AI interactions have fundamentally different trust semantics. A button in error state means "try again." An AI panel in low-confidence state means "don't act on this yet." Treating them as the same pattern obscures a critical difference. AI components needed their own vocabulary.
Live Demo
The same component layer responds to any client theme and light/dark mode. No layout changes. No component forks. Just token overrides.
Seismic anomaly in Block 7. Pattern match suggests producible reservoir. Recommend interpretation session within 14 days.

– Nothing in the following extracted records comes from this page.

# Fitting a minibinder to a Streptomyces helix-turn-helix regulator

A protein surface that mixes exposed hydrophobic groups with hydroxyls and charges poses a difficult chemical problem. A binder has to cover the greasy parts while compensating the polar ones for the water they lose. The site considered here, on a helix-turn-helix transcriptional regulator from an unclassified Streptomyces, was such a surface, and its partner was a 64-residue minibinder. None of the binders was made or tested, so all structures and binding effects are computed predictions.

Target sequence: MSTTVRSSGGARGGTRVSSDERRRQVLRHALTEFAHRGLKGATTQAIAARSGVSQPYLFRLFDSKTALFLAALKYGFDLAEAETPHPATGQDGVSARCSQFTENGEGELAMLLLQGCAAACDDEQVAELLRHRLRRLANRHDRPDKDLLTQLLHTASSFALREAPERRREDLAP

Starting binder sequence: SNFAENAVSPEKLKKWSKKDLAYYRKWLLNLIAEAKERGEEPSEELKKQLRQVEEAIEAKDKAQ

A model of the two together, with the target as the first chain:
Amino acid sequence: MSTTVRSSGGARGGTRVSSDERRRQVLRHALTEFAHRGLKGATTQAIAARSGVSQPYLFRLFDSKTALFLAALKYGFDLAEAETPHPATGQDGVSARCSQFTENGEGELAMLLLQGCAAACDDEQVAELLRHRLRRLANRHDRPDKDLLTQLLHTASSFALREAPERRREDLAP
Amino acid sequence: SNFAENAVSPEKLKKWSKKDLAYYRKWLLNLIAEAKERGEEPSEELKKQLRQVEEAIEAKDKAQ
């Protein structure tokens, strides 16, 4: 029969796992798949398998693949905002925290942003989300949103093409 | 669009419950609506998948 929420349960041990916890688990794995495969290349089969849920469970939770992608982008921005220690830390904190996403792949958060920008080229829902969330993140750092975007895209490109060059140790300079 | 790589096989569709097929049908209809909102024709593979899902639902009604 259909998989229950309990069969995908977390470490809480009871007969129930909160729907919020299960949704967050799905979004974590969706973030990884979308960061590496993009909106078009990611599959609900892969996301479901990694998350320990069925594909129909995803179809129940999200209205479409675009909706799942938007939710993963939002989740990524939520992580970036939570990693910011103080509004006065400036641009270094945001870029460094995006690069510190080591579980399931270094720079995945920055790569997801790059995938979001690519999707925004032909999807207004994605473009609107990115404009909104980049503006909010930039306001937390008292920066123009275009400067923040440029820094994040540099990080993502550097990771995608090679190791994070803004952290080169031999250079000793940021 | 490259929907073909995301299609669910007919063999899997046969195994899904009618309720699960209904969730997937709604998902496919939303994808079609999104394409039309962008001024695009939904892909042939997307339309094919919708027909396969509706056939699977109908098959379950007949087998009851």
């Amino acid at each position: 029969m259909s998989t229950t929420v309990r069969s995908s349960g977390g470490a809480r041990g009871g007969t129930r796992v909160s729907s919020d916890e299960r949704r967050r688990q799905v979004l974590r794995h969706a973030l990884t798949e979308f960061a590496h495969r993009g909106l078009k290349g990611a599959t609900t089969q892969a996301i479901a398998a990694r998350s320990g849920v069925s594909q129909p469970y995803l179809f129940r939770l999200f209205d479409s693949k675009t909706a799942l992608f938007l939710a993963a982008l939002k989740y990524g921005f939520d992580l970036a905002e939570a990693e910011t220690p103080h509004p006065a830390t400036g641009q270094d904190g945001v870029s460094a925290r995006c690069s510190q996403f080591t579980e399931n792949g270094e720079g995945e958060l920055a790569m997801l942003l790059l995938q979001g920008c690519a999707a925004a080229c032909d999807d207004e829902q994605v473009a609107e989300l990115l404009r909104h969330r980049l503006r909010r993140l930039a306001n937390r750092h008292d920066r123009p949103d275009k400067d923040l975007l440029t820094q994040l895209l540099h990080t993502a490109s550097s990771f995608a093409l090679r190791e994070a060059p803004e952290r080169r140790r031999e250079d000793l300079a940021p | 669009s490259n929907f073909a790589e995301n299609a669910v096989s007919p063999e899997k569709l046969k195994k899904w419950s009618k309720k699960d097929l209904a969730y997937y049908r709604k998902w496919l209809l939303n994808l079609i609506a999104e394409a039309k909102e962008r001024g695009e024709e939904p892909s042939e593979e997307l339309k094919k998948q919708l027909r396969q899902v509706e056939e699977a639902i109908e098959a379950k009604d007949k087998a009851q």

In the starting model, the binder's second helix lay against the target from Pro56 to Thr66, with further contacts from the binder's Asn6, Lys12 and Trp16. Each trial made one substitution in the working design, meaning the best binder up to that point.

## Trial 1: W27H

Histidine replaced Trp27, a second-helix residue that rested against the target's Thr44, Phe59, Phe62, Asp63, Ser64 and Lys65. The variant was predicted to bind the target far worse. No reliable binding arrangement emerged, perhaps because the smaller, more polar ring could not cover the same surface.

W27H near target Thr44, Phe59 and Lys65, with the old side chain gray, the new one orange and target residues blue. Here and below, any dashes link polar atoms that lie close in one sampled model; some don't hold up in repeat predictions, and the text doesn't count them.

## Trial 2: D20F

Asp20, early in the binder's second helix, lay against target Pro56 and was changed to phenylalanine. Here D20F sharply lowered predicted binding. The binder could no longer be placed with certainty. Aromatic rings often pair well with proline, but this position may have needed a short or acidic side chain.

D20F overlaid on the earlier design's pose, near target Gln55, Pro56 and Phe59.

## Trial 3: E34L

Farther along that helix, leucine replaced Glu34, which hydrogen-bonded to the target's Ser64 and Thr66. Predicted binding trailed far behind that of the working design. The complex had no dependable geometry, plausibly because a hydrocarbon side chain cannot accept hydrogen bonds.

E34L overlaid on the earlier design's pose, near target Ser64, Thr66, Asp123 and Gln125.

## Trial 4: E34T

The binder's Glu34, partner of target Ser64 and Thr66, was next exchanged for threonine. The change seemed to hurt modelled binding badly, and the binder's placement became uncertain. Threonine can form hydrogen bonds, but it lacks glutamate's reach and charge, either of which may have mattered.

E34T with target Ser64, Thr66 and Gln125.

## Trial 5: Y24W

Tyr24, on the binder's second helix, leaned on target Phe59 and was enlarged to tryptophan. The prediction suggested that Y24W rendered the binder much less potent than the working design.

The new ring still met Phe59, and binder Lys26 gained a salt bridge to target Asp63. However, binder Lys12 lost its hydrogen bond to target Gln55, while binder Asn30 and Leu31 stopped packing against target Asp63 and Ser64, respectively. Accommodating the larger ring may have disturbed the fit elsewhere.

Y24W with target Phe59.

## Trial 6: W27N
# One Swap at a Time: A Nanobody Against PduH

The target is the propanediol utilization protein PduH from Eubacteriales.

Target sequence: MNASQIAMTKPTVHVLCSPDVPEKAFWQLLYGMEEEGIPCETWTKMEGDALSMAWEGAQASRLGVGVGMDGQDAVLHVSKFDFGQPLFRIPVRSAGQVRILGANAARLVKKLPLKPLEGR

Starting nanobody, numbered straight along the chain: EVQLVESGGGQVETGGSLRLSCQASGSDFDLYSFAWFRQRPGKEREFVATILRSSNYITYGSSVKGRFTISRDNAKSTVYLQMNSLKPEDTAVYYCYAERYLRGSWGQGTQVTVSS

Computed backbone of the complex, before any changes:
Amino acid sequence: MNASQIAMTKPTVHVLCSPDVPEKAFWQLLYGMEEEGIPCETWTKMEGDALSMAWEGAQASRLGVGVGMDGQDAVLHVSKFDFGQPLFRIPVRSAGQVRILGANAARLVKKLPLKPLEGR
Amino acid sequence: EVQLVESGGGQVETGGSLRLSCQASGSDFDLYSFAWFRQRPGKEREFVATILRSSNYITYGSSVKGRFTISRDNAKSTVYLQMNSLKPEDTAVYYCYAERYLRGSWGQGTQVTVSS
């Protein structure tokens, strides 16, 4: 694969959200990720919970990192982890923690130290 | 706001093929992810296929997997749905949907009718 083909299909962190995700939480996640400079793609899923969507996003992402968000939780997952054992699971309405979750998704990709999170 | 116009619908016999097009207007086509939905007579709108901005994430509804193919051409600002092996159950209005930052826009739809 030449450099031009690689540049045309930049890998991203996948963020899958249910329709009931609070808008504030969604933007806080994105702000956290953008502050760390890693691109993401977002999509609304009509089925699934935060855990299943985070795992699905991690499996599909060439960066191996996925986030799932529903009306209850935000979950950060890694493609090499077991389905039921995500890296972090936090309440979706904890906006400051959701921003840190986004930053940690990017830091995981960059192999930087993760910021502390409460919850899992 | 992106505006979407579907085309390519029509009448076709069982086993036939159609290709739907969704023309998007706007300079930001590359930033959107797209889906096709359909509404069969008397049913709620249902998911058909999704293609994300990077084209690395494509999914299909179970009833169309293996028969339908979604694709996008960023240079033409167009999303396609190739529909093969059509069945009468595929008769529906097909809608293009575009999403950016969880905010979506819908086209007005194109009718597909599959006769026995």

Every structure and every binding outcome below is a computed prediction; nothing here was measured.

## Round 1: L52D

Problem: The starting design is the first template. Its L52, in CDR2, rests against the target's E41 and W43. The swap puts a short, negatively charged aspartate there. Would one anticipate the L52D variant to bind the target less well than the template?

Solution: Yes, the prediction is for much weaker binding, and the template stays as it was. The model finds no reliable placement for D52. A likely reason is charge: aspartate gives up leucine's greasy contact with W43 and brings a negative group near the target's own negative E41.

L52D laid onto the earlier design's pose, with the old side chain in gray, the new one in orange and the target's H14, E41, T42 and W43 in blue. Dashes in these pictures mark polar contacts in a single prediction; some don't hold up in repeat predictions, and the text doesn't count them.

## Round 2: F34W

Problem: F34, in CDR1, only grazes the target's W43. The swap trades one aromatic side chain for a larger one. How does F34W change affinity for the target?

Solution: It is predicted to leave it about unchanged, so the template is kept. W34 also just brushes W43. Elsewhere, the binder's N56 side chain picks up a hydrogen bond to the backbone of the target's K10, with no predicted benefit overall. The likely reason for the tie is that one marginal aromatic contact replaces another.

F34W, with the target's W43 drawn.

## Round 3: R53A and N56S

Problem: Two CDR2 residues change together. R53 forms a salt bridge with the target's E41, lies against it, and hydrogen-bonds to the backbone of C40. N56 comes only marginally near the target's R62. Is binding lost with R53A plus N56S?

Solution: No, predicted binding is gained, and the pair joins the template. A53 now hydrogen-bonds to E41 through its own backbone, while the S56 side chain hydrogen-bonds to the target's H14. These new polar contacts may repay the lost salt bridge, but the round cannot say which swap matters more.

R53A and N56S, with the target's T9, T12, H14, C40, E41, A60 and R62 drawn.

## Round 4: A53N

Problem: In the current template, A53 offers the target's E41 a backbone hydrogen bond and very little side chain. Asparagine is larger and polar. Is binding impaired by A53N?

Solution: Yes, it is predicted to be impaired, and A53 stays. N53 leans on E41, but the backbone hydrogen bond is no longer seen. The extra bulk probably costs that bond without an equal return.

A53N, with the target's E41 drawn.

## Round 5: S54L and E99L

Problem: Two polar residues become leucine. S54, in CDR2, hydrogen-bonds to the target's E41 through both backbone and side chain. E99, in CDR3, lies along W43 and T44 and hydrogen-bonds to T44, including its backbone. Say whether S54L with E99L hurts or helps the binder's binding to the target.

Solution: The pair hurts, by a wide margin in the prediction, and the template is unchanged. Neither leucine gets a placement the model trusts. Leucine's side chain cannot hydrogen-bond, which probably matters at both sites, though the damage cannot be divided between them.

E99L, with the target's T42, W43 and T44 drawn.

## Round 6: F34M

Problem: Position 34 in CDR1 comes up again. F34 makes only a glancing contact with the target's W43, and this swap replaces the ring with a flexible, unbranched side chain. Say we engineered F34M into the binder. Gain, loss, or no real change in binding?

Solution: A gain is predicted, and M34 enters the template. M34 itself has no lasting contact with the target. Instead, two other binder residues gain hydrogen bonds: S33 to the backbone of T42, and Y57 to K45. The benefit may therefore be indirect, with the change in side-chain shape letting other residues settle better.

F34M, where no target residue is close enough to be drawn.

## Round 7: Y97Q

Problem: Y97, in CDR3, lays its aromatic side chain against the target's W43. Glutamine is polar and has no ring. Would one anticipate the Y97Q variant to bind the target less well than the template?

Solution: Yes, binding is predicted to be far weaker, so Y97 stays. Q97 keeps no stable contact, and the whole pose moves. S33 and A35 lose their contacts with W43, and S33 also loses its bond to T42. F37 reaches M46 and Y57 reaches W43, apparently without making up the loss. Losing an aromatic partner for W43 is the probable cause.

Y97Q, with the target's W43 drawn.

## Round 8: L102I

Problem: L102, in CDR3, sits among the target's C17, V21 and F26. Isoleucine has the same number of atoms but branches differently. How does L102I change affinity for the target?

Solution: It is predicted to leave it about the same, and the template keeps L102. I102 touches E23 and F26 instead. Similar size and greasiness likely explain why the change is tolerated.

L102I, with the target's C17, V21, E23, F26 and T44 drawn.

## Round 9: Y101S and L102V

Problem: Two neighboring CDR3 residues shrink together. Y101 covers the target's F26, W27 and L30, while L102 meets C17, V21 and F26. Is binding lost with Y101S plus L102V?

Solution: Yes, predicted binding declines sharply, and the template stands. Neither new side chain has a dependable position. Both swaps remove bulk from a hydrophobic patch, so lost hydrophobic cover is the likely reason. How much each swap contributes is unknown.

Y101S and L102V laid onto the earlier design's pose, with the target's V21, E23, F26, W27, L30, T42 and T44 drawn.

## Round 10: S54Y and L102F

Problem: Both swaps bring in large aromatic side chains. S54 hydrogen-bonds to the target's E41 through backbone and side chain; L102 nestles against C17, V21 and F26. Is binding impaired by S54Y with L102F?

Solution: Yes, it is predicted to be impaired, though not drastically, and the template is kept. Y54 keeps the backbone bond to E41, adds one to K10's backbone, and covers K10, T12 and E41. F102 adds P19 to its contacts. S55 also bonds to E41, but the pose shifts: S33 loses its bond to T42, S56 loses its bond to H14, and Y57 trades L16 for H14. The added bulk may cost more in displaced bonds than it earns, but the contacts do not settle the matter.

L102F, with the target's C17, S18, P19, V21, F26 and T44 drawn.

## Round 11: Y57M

| Well ID | Field | Status | Production | Change |
|---|---|---|---|---|
| W-1024 | Murban | Active | 8,420 | +3.2% |
| W-0891 | Field B | Active | 7,180 | −1.1% |
| W-1156 | Field B | Drilling | — | — |
| W-0734 | NDC | Active | 6,890 | +5.4% |
12 patterns. One trust framework.
When we started adding AI features, no design system reference existed for the patterns we needed. I led the design of 12 AI-specific components grounded in a Trust Framework I wrote alongside the system.
Don't show AI output as true/false. Show it as a spectrum with thresholds that map to human decisions.
Users need to know if AI is loading, processing, confident, uncertain, or degraded. Each state has a distinct visual treatment.
When AI recommends and a human decides, that transition must be designed. Not implicit.
Horizontal bar showing AI confidence %, with threshold zones (green/amber/red).
Dot + label showing: idle / processing / confident / uncertain / degraded.
Range display (not point estimate) for predicted values.
Two-state button: "AI recommends X" → "I approve".
Small chip showing which model/data source produced a result.
"Why did AI suggest this?" expandable panel.
What actually happened
Measured outcomes 90 days after v1 launch, across 3 product teams and 3 client onboardings.
After adoption, product teams shipped UI features 40% faster. Measured by sprint velocity before/after system adoption across 3 teams.
First quarter post-launch with no design review failures due to component inconsistency. First time in 2 years.
Client B (4 days), Client C (3 days), a third in 5 days. Previous baseline: 6–8 weeks of UI customization per client.
What I learned
The hardest part wasn't the components. It was convincing product managers that investing 12 months in infrastructure would return 10x in product velocity. I learned to speak in product language - time-to-market, onboarding cost, regression risk - not design language.
You can't design AI confidence indicators without first deciding: what does confidence mean to the user? I needed to answer a product question before I could answer a design question. That shift - from "how does it look" to "what decision does it support" - is what makes AI product design different.
A design system without adoption is a side project. The governance model - office hours, contribution protocol, deprecation policy - was what turned this from a library into infrastructure. Infrastructure is invisible when it works. That's the goal.